What You Need to Know About the Newly Minted Satanic Temple ‘Religion’

Satanic Temple

By recently granting tax-exempt status to the Satanic Temple, the IRS now officially acknowledges the group as a religion.

“This acknowledgment will help make sure the Satanic Temple has the same access to public spaces as other religious organizations, affirm our standing in court when battling religious discrimination, and enable us to apply for faith-based government grants,” read a statement posted to the organization’s Instagram account.

Until recently, the Satanic Temple, based in Salem, Massachusetts, was opposed to seeking tax-exempt status. But that changed, says co-founder and president Lucien Greaves, with President Trump’s 2017 executive order on religious freedom. After that signing, Greaves wrote, “As ‘the religious’ are increasingly gaining ground as a privileged class, we must ensure that this privilege is available to all, and that superstition doesn’t gain exclusive rights over non-theistic religions or non-belief.”

Accepting tax-exempt status, Greaves says, will help the group “better assert our claims to equal access and exemption while laying to rest any suspicion that we don’t meet the qualifications of a true religious organization.” He adds that “Satanism is here to stay.”

What Does the Satanic Temple Believe?

Contrary to popular perception, the Satanic Temple claims it doesn’t worship Satan. Greaves describes the organization as “a nontheistic religion” that doesn’t “advocate for any supernatural beliefs.” In fact, he says the concept of worship is “kind of insulting to people who identify with Satanism because that implies a sense of servility.” By contrast, Greaves explains, “Satanism is about personal sovereignty and independence and freedom of will.”

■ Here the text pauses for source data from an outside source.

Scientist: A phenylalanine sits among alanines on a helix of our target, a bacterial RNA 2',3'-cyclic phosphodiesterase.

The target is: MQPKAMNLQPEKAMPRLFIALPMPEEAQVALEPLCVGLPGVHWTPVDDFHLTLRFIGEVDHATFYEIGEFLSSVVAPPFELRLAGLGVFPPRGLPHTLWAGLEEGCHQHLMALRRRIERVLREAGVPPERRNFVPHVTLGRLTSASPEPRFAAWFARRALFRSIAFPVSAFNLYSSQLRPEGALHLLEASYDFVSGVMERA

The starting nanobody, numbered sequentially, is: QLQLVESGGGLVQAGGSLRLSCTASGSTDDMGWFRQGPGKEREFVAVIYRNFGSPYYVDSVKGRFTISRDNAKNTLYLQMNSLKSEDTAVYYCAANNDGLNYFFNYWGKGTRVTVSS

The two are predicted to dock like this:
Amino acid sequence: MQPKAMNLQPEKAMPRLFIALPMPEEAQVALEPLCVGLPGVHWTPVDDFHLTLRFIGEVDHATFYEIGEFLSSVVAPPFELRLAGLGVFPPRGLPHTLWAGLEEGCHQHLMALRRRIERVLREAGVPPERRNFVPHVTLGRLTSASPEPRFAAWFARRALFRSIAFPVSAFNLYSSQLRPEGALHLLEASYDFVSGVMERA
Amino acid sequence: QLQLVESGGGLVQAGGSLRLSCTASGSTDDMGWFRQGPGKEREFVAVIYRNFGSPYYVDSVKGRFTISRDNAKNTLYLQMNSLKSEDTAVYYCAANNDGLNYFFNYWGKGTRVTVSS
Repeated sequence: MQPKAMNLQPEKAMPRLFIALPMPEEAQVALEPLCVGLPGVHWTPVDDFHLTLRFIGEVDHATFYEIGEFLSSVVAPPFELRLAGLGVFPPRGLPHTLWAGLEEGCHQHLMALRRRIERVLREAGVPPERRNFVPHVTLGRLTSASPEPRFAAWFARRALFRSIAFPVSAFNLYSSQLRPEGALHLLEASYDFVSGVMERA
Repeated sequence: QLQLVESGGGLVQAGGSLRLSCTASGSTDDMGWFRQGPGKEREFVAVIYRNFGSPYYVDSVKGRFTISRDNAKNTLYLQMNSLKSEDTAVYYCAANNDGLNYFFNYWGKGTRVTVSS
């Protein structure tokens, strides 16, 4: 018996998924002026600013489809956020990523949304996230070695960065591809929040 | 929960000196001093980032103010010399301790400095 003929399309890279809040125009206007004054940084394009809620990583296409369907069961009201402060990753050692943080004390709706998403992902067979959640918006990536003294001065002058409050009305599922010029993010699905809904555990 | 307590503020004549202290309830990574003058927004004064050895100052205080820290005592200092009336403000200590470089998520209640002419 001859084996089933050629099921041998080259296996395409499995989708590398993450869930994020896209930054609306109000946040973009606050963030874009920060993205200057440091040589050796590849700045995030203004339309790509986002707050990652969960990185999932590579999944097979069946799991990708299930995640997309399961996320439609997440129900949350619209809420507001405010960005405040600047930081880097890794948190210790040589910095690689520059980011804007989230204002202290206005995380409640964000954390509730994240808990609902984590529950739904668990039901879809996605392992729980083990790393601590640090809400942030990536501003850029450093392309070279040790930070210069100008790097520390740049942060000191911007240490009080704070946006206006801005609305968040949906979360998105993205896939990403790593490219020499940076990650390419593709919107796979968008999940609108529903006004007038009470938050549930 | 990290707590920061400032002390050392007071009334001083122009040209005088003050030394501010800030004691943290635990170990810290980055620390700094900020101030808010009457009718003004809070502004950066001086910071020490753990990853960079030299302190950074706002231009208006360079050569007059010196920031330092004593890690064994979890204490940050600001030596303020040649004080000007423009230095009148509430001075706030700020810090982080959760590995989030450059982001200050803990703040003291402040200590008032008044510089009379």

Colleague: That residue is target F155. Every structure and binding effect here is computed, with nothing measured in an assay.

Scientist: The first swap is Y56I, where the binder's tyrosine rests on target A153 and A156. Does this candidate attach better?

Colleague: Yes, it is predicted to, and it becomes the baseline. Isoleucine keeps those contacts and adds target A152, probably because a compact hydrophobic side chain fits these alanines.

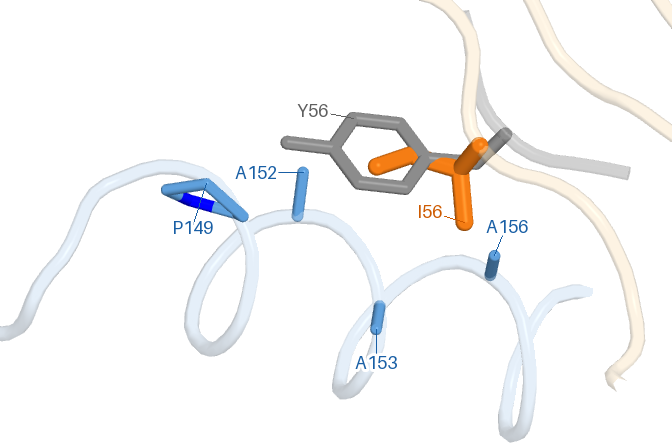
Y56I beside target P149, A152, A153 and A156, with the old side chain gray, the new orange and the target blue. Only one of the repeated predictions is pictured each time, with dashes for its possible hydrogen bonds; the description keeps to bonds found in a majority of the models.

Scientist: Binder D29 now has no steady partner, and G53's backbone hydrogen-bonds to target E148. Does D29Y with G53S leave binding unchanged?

Defining a religion is tricky, notes religion professor Benjamin Zeller. “The way we tend to use the word is really based on a very sort of Protestant Christian understanding,” he says. “We tend to think about institutions that have leaders, texts, buildings, adherents, beliefs, rituals. The Satanic Temple actually checks those boxes, at least most of them. We may not like it. We may not think of it as a conventional religion, but it seems to fit the characteristics.”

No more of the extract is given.